The company's unique indexing and searching technology "pre-collects" data so it's in "previewable" form when needed, Giuffrida said.
"It's always ready for the review process," he said. "That's significantly better than anyone does it today."
The software is useful for e-discovery, compliance, security, data risk, storage reclamation and knowledge reuse and even business intelligence and data mining, said Giuffrida. He also said it is "blazingly fast with even a minimal configuration," processing as much 5 to 6 terabytes in a 24-hour period.
The company, funded by Matrix Partners and Pilot House Ventures, says it can automatically process the unstructured and semi-structured data found in documents, spreadsheets, e-mails, and presentations that make up as much as 85 percent of corporate data, and do it without disrupting IT processes.
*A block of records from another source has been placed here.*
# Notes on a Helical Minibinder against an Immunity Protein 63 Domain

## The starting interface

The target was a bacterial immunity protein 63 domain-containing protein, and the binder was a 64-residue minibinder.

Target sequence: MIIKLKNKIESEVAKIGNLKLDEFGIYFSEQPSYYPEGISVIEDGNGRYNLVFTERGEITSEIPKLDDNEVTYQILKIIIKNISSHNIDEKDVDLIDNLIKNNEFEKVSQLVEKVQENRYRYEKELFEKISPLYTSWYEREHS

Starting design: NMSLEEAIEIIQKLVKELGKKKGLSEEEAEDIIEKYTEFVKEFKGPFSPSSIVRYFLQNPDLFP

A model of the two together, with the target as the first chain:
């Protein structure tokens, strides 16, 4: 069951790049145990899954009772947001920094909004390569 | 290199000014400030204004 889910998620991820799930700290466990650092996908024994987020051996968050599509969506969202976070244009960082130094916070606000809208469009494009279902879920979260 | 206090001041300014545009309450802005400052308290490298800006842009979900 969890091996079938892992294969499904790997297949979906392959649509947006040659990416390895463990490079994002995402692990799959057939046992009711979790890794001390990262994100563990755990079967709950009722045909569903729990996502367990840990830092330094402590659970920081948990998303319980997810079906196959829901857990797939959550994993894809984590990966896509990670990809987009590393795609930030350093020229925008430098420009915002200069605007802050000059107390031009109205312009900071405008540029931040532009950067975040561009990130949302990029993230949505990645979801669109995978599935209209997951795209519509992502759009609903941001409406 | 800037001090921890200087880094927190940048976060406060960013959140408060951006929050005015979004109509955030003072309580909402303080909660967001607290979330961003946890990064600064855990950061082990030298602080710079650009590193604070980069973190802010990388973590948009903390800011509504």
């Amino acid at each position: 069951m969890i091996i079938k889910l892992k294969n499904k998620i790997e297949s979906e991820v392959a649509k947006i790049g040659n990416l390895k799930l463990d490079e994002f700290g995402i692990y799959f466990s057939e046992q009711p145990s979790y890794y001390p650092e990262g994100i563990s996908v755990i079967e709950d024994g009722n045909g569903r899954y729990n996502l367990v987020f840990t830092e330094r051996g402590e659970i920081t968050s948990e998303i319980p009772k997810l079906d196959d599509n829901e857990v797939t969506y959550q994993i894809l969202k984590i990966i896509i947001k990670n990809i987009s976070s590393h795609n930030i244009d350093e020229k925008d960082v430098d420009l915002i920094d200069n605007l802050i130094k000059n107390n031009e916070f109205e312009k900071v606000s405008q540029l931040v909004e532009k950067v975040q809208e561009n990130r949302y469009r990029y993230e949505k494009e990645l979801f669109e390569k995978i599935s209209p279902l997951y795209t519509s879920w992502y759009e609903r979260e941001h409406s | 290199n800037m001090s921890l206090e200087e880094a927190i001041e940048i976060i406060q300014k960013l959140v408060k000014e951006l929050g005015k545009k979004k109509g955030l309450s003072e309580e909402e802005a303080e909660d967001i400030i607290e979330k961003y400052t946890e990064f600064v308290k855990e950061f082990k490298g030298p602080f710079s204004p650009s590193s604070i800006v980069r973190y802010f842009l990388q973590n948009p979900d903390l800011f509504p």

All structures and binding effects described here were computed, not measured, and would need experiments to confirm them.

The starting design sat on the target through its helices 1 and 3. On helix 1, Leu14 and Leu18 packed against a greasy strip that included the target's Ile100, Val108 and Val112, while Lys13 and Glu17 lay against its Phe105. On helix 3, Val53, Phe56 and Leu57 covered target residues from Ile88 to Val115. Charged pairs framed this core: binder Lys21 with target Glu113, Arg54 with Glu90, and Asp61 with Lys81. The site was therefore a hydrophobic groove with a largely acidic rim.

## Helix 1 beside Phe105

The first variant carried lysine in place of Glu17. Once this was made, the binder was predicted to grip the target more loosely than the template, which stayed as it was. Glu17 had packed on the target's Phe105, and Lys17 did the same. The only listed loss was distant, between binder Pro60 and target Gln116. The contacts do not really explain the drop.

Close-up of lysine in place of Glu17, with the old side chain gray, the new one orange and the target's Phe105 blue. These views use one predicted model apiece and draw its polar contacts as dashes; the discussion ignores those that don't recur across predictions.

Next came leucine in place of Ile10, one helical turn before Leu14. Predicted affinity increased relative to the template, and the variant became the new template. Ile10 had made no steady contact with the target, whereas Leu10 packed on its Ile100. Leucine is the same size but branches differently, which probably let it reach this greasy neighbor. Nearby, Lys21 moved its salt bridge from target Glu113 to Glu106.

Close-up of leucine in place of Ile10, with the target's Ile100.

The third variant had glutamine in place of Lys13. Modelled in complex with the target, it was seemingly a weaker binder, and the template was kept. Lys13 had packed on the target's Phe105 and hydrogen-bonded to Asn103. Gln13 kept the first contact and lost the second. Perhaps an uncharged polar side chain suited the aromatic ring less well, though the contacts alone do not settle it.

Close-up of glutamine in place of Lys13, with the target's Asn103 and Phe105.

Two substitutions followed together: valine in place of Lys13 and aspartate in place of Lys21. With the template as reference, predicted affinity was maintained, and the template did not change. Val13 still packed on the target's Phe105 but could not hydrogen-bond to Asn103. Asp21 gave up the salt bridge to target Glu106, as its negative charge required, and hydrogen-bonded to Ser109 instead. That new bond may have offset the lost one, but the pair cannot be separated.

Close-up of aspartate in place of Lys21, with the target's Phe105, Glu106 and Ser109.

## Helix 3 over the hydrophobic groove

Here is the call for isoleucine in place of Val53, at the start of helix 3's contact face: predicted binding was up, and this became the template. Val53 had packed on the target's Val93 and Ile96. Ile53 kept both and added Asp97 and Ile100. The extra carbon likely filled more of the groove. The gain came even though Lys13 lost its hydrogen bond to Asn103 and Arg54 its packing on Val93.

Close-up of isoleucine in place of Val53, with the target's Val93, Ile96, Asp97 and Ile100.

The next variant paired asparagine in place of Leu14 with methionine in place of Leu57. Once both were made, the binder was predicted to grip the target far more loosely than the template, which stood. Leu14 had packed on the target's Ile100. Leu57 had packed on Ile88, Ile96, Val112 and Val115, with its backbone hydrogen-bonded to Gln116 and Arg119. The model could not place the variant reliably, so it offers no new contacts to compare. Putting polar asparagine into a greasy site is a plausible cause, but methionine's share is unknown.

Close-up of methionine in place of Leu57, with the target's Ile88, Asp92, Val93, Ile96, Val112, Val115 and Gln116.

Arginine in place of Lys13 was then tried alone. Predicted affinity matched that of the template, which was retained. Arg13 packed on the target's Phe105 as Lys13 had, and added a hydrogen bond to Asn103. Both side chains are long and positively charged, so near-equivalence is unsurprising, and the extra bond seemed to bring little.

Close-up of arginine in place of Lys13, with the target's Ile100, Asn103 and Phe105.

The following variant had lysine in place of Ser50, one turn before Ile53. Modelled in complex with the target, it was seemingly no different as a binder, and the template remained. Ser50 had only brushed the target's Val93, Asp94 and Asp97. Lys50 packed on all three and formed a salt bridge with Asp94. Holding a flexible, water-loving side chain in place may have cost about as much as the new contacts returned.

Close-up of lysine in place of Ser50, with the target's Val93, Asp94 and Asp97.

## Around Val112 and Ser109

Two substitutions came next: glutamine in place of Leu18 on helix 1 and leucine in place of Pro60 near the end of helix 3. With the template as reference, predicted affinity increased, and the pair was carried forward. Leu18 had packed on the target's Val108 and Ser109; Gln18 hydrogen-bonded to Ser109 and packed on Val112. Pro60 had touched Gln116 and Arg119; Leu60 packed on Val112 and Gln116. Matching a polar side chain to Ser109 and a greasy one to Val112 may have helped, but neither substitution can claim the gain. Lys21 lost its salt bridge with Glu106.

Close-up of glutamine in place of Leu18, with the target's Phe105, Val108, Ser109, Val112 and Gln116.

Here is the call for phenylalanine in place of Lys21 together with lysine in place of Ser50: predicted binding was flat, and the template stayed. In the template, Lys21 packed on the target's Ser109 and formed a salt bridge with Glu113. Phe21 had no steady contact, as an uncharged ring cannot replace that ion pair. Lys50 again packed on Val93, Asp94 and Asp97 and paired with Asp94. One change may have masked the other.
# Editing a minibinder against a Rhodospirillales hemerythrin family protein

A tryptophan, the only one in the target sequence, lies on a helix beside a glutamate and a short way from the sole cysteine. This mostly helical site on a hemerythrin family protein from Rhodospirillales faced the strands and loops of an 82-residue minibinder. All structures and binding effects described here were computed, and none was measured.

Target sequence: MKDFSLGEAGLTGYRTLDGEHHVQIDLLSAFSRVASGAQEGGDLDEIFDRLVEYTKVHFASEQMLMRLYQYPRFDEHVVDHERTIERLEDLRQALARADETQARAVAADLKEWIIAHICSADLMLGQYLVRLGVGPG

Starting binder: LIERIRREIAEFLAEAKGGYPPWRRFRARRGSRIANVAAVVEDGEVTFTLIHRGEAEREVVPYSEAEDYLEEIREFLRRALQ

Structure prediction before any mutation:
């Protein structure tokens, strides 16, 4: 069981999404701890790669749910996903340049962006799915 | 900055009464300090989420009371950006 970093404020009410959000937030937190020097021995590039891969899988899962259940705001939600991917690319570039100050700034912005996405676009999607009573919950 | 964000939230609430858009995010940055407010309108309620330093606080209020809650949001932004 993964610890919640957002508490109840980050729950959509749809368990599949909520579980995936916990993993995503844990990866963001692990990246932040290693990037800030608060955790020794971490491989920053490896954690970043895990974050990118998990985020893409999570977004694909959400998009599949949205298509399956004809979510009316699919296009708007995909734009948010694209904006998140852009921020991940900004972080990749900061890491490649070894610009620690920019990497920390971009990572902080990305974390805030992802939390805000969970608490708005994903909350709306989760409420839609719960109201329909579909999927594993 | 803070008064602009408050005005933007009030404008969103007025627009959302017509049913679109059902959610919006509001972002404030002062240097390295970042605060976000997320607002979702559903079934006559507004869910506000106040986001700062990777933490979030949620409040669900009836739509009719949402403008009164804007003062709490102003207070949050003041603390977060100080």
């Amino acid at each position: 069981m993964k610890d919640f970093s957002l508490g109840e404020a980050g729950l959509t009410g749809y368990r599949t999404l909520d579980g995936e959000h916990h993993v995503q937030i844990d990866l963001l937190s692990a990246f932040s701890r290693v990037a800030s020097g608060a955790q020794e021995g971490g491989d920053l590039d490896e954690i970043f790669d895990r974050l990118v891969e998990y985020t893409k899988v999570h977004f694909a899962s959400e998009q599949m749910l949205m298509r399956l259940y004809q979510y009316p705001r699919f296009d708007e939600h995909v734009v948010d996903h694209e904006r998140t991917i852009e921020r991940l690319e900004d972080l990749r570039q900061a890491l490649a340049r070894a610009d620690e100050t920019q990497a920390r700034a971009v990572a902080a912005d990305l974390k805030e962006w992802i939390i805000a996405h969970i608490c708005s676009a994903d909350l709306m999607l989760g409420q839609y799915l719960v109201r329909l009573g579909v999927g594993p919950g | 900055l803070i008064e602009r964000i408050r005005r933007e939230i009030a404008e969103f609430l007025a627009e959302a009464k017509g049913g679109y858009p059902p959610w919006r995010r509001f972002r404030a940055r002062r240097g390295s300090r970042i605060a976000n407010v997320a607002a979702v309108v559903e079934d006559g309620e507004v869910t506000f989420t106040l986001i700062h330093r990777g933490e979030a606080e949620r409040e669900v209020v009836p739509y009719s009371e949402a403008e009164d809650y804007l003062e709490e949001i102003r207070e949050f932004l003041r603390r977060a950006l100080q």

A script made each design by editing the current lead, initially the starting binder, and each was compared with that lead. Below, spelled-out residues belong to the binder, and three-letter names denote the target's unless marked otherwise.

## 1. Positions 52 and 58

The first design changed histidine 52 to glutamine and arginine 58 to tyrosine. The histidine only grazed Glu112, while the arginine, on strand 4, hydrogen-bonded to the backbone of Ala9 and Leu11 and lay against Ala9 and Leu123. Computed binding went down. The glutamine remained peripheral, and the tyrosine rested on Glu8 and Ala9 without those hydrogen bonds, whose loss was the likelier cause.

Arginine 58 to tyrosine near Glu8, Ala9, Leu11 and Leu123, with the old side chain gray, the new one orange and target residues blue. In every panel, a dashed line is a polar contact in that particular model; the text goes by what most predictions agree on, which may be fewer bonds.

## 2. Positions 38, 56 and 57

The analysis and classification tools let managers locate specific kinds of data such as Social Security and credit card numbers, identify regulated data for compliance and relevant documents for legal issues, and locate intellectual property that can be reused.
The company spent two years developing its technology, with much of that time spent under the name Auraria Networks, and Giuffrida already claims "large iconic organizations" as customers.
"The concept of classifying data before taking action and managing it makes a ton of sense," said analyst Brian Babineau of Enterprise Strategy Group.
"The company has very good technology, but it is a Swiss Army knife and can be used to solve so many issues," said Babineau, adding that the company needs to focus on a few management problems for now.
"Organizations that go through frequent electronic discovery events can benefit from solutions that help them understand what data they have, where it is, and who has access to it," Babineau said. "This helps attorneys quickly identify what data may be relevant to a specific request and then move and retain that data so it can be further reviewed."
Another possible use is locating information that may be better off managed within SharePoint applications, he said, noting that "nearly half of worldwide organizations have either already deployed SharePoint or are planning to. Companies need to figure out what data belongs in SharePoint so it does not become a dumping ground like many corporate file shares are today. Classification solutions like Digital Reef can actually be used to help people maximize their SharePoint investments."